Quote:Original post by benryves
I cannot "learn" maths. I have a real mental block when it comes to it. I can add, subtract, multiply and divide and push the required buttons on a calculator - but don't ask me to do anything more advanced!

Well, you're going to need to learn sometime if you want to get anywhere far in 3D graphics, I'm not saying you have to learn from a book but you'll need to acquire the knowledge somehow. If that somehow means asking lots of questions on the GDNet forums then so be it, there will be plenty of people here who can help.

To answer your original question, yes, you can just rotate the normal. This is typically the way most APIs do things as well - the worst case is that the normal will be un-normalised if you've scaled it (when you look up matrix maths you'll understand how this might be possible) but obviously it's solvable by renormalising the vector.

-Mezz

Yes, maths is hard. I don't make any bones about this, and neither would most people - that's why they don't teach linear algebra to 5 year olds! It took me ages when I first started to get to grips with vectors, matrices and all the other shit that comes with 3D programming. I spent quite a bit of money and time reading books or papers on the internet, only to find that they didn't really explain things in a way which helped me understand them (I also have a problem learning new things from books... it's ok when I have some background in the field as I do now, but when I started it was impossible).

I also did fairly poorly in the advanced modules at A level maths too, although I got an A overall. You don't need to be a god of the pure maths side of things for 3D programming, it's actually more oriented on physics, mechanics and spatial transformation stuff. Don't expect to be integrating the inverse logarithm of the hyperbolic cosine of x much in this field.

That said, if you have a big issue learning from books or whatever, I don't know where I can direct you to learn this stuff, all I can say is that after many books, papers and internet sites I only found one which explained it in a way I understood, and it was infact Brian Hook who recommended it.

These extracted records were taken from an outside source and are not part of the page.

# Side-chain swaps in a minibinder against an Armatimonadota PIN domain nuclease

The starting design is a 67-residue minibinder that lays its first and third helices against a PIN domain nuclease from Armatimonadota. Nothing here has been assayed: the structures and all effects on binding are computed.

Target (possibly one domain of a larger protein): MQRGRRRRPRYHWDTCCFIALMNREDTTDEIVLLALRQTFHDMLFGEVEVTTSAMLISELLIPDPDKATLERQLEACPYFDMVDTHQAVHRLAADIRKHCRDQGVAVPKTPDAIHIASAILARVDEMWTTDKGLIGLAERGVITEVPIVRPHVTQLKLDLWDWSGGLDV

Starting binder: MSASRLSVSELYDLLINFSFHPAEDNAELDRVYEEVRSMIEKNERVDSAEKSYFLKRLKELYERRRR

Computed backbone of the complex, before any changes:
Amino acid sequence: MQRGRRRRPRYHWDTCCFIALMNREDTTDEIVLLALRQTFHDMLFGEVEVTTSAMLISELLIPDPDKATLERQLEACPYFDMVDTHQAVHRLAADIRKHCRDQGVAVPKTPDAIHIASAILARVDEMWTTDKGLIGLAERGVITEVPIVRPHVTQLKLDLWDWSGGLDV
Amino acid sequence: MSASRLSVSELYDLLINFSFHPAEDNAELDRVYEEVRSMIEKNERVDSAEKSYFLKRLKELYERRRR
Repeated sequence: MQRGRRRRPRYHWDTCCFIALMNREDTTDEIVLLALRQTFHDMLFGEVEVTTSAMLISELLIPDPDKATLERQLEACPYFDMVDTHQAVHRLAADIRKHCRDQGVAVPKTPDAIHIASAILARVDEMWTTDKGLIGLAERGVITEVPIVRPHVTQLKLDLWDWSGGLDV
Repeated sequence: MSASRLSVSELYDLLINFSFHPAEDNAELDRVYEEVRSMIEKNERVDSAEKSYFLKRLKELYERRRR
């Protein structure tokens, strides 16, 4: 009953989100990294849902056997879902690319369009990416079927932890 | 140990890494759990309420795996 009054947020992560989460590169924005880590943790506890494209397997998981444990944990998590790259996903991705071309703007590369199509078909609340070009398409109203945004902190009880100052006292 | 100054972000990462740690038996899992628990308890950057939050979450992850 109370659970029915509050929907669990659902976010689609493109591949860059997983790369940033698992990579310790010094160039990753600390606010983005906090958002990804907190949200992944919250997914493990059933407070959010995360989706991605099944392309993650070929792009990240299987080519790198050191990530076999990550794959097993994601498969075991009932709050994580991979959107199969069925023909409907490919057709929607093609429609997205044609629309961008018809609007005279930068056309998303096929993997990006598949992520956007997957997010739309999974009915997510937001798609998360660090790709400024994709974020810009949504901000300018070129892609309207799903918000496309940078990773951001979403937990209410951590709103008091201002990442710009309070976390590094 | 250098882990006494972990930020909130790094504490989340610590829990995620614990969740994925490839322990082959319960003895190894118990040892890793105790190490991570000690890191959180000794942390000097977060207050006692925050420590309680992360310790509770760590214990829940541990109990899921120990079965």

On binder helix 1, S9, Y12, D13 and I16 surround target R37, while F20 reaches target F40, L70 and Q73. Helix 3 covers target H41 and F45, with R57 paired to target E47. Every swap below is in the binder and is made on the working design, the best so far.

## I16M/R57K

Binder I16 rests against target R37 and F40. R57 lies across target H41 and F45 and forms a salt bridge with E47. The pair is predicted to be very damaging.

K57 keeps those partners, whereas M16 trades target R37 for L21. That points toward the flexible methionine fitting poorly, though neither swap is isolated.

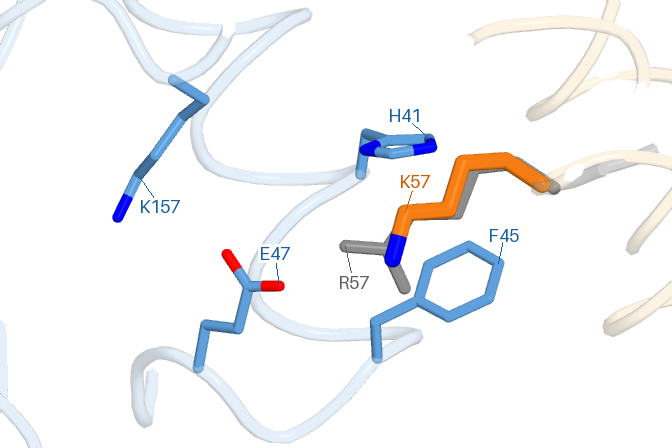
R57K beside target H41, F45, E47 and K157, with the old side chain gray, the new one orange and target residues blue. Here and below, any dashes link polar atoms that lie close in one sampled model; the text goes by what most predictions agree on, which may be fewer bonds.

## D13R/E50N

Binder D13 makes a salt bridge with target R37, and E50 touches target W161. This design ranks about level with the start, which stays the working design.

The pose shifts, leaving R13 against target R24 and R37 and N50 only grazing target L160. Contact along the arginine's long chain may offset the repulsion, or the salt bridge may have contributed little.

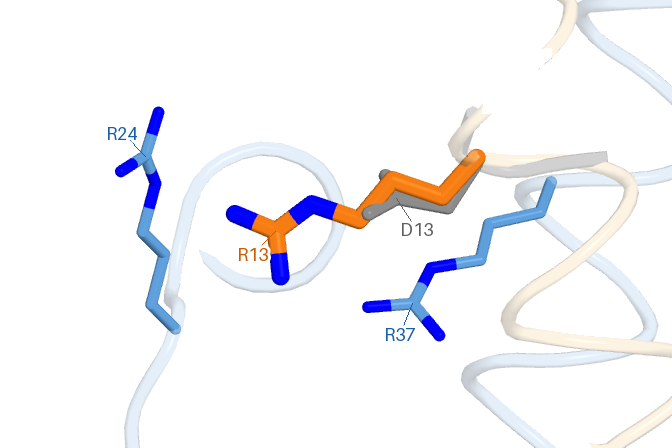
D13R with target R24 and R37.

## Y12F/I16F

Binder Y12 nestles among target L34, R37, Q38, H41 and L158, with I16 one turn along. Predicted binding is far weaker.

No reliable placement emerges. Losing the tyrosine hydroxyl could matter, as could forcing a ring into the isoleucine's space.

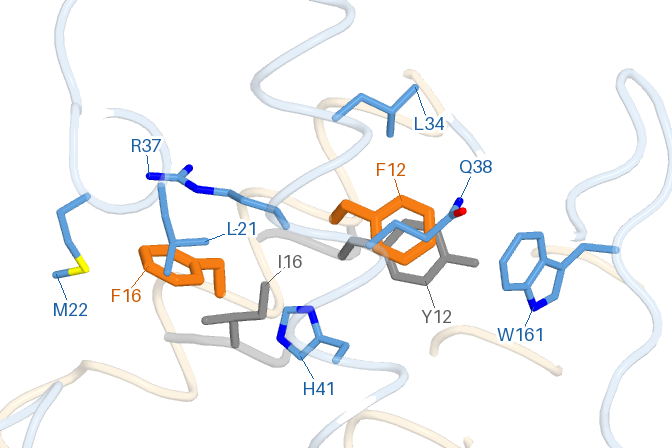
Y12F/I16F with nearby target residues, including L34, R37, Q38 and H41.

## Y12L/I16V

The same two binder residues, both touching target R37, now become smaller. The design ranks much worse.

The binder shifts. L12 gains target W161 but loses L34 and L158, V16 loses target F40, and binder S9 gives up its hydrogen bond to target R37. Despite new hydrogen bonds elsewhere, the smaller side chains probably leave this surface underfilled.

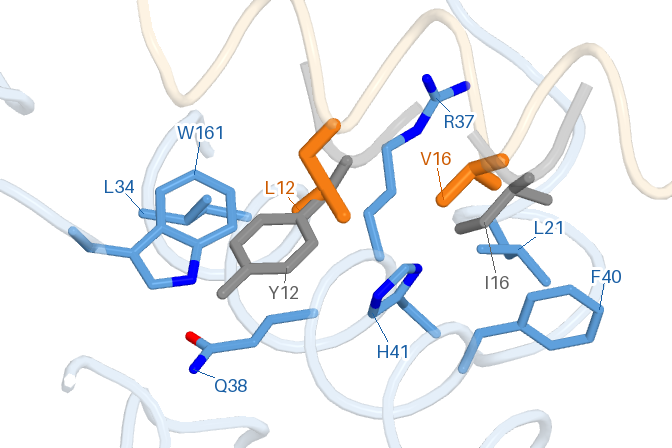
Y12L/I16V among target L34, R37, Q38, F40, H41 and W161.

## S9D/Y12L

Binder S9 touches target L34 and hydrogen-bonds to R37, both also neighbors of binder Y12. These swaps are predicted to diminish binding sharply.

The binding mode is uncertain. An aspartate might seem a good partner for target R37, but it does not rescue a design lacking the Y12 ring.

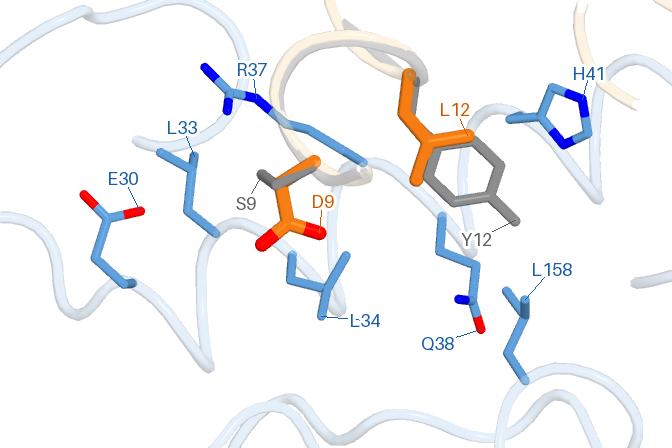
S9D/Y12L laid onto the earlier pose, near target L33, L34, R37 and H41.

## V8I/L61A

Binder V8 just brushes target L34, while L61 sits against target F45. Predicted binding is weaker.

Computer Graphics: Mathematical First Steps ISBN: 0135995728

I hate sounding corny, but maybe it'll help you the way it helped me :)

-Mezz

Yeah, it is hard. I'm like you Benryves. I have real trouble with math. Just about passed it at school with a grade C, BUT, discovered at college that learning math (or any subject for that matter) is about the quality of the teacher. I had a math teacher at college (Mr Newton was his name believe it or not) that had the ability to make the subject realtively easy to understand. Many years later I now face the same issue again. I want to improve my 3D programming, but the math just numbs my brain. Got to find the right teacher again! Learning this stuff from books and online docs just doesnt work for me either - and that approach is the longer, more drawn out one also. Saying that though, I might still pick up the book Mezz mentioned though :-) Keep at it man. There's plenty of us out here in the same boat, and places like gamedev.net are excellent for receiving help and support when trying to get your head around something!

Note that you actually need to multiply the normals by the inverse transpose of the matrix used to transform the model vertexes though in practice if all your matrix does is rotations and translations taking the inverse transpose of it is a no-op so you can use the matrix directly.

Quote:Quote:Original post by Emmanuel Deloget

Quote:MxV (9 muls) is faster than U^V (3 muls) ? I'm pretty sure it is not the case :)

If you're talking about the cross product when using ^ (which is what you use to recalculate normals) then that generally requires six multiplies and three subtractions, not three muls. It also requires normalisation, though you need that with the matrix multiply as well if you allow non uniform scaling.

apart from the fact that it requires 6 muls (and not 3 like a dot product), this would only work for face normals, if you want vertex normals, you need much more work than that, like adding together the face normals of all the faces touching that vertex, with a final renormalization required per vertex (6 muls and one div)
matrices are definitely better, and the only place where re-computing the normals might have a slight advantage would be special cases anyway...